A brief history of the Bay Mills-Brimley Area
Michigan became a state in 1837. Three years later Willie A. Burt, a loyal and able Deputy U.S. Surveyor, began his survey of township boundaries for the Upper Peninsula. There was little inducement to settlers until townships were subdivided into mile squares in 1849. Outside of Sault Ste. Marie, there was little evidence of white occupancy.
The Iroquois Point Lighthouse was built in 1870. Wood burning steam boats which required fuel wood furnished employment for a few settlers. The first settlers in the Brimley area were the Ripley’s, but three Scribner brothers, reputedly lured by riches in pine lumber, are credited with being the first settlers with designs on a townsite. James came west in search of timber shortly after the Civil War.
Brother Willoughby Scribner (1847-1913), generally known as the founder of Brimley, arrived about 1872 and settled with his brothers on adjoining homesteads. A small man with an extremely short temper, he ran a general store. Brother Josiah (1850-1940), a mason, came to Brimley in 1874. Despite poor vision, he was also a cooper who could make wet or dry barrels. He helped construct and maintain the factory and sawmill at Bay Mills. He also built and plastered many homes and built many chimneys in Brimley. It was he who, through goading and persistence, convinced the community that a school system was needed.
With the coming of the railroad in 1887, the town originally known as "Bay Mills," "Bay Mills Crossing," and "Superior," needed a name change to avoid confusion.
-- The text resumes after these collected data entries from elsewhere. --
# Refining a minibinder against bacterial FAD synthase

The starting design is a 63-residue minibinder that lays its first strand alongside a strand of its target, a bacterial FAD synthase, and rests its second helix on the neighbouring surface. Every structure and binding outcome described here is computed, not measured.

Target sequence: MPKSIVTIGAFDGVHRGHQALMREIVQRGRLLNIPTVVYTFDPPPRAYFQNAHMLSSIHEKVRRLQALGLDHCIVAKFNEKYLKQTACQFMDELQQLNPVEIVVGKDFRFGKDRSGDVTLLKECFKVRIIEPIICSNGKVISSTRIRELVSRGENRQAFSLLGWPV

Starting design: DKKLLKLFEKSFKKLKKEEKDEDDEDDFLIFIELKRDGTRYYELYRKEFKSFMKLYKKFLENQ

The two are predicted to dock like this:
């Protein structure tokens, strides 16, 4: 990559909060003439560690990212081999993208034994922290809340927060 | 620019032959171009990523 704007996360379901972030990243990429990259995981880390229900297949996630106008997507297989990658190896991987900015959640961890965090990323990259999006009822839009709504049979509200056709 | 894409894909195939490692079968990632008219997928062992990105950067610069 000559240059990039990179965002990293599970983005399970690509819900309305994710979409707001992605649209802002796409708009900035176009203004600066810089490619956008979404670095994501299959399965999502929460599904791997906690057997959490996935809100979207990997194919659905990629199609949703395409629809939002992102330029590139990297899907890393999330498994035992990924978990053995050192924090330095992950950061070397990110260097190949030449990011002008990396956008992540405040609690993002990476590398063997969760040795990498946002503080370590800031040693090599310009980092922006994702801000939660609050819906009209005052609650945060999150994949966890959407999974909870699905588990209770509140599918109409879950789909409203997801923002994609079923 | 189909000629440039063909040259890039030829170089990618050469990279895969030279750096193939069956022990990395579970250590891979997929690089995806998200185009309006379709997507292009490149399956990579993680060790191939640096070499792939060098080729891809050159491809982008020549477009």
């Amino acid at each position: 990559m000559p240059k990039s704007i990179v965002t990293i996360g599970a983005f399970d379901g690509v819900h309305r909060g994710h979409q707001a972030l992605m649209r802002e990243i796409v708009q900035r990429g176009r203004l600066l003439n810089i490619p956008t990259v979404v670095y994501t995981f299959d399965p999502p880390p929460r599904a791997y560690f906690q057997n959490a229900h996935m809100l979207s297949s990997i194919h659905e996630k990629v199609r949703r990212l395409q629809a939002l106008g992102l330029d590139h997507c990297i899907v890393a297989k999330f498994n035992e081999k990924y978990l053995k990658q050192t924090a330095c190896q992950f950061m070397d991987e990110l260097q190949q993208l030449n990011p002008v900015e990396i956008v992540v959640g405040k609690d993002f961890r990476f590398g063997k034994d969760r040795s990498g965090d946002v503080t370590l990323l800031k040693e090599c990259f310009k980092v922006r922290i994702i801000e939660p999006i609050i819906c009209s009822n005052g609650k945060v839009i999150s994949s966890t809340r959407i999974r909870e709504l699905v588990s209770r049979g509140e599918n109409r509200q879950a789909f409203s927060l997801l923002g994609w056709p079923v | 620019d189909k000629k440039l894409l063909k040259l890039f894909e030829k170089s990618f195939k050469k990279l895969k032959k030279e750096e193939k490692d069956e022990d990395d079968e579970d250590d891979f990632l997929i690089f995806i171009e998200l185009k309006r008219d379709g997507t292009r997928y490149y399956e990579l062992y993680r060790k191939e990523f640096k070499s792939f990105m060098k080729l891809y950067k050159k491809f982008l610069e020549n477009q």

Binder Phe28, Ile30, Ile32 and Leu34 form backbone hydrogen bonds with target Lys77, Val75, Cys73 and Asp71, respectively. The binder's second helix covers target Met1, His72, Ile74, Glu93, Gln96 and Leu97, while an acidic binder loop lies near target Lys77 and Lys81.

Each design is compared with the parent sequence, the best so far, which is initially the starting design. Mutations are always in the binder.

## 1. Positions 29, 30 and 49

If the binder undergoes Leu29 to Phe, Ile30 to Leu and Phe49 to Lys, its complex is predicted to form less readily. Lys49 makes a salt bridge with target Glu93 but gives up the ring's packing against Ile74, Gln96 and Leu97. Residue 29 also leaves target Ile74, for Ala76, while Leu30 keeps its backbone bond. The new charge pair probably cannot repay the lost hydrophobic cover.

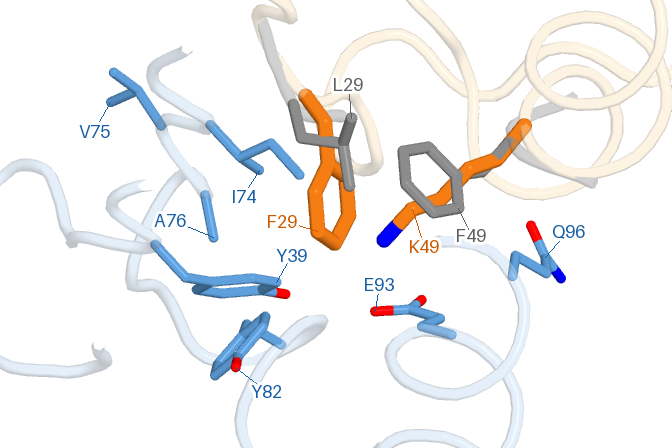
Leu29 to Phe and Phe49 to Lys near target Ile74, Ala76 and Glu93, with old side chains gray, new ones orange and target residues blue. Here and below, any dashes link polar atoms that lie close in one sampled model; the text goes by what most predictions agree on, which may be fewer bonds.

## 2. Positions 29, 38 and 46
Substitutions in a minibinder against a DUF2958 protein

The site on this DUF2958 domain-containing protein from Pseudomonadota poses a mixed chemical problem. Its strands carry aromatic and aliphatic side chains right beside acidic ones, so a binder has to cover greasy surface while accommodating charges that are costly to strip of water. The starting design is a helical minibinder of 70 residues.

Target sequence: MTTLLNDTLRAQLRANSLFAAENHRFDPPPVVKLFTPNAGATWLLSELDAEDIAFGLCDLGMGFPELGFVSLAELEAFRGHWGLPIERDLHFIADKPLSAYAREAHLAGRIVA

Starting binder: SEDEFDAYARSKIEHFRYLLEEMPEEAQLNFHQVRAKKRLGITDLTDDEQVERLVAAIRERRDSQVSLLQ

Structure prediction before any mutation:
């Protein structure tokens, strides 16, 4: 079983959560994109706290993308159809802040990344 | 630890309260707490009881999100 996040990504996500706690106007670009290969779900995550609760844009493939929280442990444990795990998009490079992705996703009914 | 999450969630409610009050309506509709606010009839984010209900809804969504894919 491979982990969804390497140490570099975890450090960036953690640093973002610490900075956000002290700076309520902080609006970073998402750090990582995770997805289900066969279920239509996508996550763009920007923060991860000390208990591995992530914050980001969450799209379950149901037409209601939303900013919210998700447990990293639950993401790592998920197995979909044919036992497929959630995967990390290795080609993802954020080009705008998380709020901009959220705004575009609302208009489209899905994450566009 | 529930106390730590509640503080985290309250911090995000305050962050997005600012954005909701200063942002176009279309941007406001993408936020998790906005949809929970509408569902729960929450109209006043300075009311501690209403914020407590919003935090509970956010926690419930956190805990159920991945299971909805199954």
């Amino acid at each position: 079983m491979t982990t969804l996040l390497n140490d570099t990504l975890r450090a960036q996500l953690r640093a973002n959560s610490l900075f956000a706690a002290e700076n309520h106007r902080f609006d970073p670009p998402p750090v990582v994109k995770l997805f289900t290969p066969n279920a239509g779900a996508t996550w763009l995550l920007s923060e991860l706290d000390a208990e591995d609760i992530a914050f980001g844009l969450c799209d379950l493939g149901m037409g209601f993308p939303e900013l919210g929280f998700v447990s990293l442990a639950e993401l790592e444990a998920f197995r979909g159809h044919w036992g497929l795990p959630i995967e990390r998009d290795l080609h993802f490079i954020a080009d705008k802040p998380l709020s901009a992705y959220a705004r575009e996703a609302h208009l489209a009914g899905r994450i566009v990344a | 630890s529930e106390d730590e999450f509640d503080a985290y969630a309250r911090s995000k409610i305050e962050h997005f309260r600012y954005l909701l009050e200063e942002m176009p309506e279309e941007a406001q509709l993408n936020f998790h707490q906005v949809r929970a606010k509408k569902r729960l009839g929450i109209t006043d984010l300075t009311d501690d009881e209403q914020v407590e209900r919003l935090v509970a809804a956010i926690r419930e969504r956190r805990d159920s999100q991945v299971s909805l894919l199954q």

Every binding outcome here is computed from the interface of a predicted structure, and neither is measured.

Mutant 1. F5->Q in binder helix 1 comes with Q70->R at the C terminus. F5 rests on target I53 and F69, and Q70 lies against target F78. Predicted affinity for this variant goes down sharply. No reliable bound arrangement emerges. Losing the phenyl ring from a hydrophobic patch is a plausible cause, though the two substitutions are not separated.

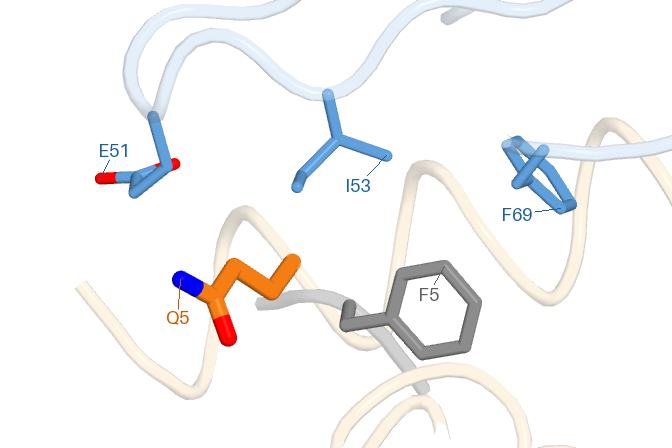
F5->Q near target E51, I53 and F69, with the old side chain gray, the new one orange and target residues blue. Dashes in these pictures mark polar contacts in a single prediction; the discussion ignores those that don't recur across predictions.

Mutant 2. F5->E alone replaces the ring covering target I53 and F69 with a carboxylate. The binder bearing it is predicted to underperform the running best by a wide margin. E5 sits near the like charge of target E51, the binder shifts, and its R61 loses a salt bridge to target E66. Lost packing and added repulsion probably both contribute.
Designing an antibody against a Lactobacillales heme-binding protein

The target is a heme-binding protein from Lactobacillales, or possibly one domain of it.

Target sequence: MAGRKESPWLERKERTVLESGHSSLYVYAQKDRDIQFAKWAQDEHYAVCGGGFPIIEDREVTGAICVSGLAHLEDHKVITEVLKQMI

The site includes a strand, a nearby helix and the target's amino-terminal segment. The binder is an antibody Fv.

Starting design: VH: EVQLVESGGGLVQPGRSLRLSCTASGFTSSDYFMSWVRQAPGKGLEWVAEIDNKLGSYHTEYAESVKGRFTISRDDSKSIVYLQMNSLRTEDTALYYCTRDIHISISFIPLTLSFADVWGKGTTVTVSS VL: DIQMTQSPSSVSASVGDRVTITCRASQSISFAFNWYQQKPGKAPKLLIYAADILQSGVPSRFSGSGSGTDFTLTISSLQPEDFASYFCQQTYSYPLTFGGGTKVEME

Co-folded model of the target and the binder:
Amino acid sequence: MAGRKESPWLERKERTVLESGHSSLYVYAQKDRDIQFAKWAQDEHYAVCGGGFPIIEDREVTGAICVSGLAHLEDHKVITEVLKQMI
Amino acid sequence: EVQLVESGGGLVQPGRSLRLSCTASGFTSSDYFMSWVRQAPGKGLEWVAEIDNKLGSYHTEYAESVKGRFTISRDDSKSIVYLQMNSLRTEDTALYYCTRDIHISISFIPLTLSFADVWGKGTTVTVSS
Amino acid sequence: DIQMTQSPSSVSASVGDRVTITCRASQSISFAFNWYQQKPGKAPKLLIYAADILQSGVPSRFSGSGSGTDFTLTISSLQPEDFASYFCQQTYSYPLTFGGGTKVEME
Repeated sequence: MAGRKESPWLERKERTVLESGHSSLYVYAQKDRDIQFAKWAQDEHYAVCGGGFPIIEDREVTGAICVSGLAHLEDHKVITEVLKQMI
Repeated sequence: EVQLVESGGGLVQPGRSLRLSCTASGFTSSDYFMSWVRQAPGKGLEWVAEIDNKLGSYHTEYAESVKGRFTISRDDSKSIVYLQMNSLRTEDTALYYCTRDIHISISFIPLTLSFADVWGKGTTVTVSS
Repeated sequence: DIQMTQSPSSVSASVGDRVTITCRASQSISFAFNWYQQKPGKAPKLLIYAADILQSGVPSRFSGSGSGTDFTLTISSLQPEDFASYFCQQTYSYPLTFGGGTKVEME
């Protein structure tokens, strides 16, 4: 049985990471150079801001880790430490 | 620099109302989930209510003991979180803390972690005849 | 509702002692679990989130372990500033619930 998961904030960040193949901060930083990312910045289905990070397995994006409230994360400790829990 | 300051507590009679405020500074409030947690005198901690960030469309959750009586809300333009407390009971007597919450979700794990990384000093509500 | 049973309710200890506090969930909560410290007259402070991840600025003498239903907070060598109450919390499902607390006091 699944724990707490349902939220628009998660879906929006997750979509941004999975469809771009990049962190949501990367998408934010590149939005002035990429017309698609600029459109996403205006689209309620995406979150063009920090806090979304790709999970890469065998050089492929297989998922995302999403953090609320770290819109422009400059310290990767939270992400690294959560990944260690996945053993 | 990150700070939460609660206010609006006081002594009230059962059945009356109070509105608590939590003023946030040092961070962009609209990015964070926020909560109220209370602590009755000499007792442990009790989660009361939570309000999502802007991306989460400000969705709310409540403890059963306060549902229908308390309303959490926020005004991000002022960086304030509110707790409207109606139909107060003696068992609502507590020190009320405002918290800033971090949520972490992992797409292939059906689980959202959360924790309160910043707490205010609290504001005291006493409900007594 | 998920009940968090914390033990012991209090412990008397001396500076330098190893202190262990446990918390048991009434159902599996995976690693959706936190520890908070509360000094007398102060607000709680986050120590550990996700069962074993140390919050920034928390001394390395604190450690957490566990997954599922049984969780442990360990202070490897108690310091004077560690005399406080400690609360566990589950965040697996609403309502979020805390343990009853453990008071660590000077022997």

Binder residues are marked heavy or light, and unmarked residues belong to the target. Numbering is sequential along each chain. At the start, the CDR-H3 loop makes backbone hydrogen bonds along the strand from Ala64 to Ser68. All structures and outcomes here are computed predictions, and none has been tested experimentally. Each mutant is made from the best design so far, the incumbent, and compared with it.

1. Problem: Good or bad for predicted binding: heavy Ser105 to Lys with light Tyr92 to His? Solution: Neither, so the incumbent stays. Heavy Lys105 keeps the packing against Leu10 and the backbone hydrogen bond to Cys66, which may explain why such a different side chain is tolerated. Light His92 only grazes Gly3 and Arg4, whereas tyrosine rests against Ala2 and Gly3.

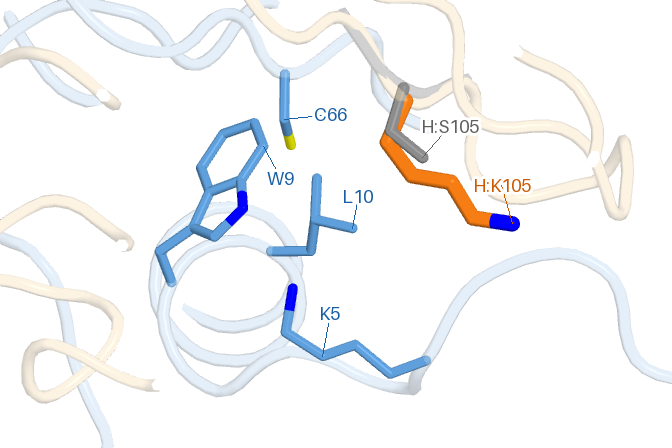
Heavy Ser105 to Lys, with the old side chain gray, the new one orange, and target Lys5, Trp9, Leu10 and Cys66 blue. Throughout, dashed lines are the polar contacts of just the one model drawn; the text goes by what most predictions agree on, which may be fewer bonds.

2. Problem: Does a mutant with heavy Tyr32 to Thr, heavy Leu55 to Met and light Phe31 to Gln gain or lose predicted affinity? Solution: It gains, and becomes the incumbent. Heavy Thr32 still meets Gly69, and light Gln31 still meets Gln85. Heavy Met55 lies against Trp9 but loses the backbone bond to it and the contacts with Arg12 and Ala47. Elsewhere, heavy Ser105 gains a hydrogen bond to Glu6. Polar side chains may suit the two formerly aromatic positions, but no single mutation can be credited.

Exactly who "Brimley" was remains in dispute, but his became the official name for the town in 1896.
The Bay Mills extension of the Duluth, South Shore, & Atlantic Railroad from Brimley to Bay Mills started in January, 1891. The bridge, built entirely of pine timber, was placed on piling at 10-12 foot intervals, and the piling, about 6 to a bent, was tied together with timbers or sway braces. Ties and rails were laid and a 12-inch plank in the center worn concave by the countless tread of caulked boots served as a walkway. At a point of deepest water, a manually operated swingbridge allowed small boats access to the bay. The trestle was 6-10 feet above the water.
Bay Mills was named for the Hall & Munson Company plants. For many years the area was inhabited by Indians and Bay Mills was a trading post. A post office was established in 1879. The first permanent settlement began in 1882 when a sawmill was built. By 1893, three churches, two saw-mills, a sash & blind factory, planing mill, box factory, Niagara Paper Co, and pulp mill were doing a flourishing business. Mail was twice daily! A druggist, machinist, photographer, stage line and ferry operator, butcher, carpenter, millwright, lumber inspector, barber, innkeeper, blacksmith, and saw filer were among the 1,900 residents.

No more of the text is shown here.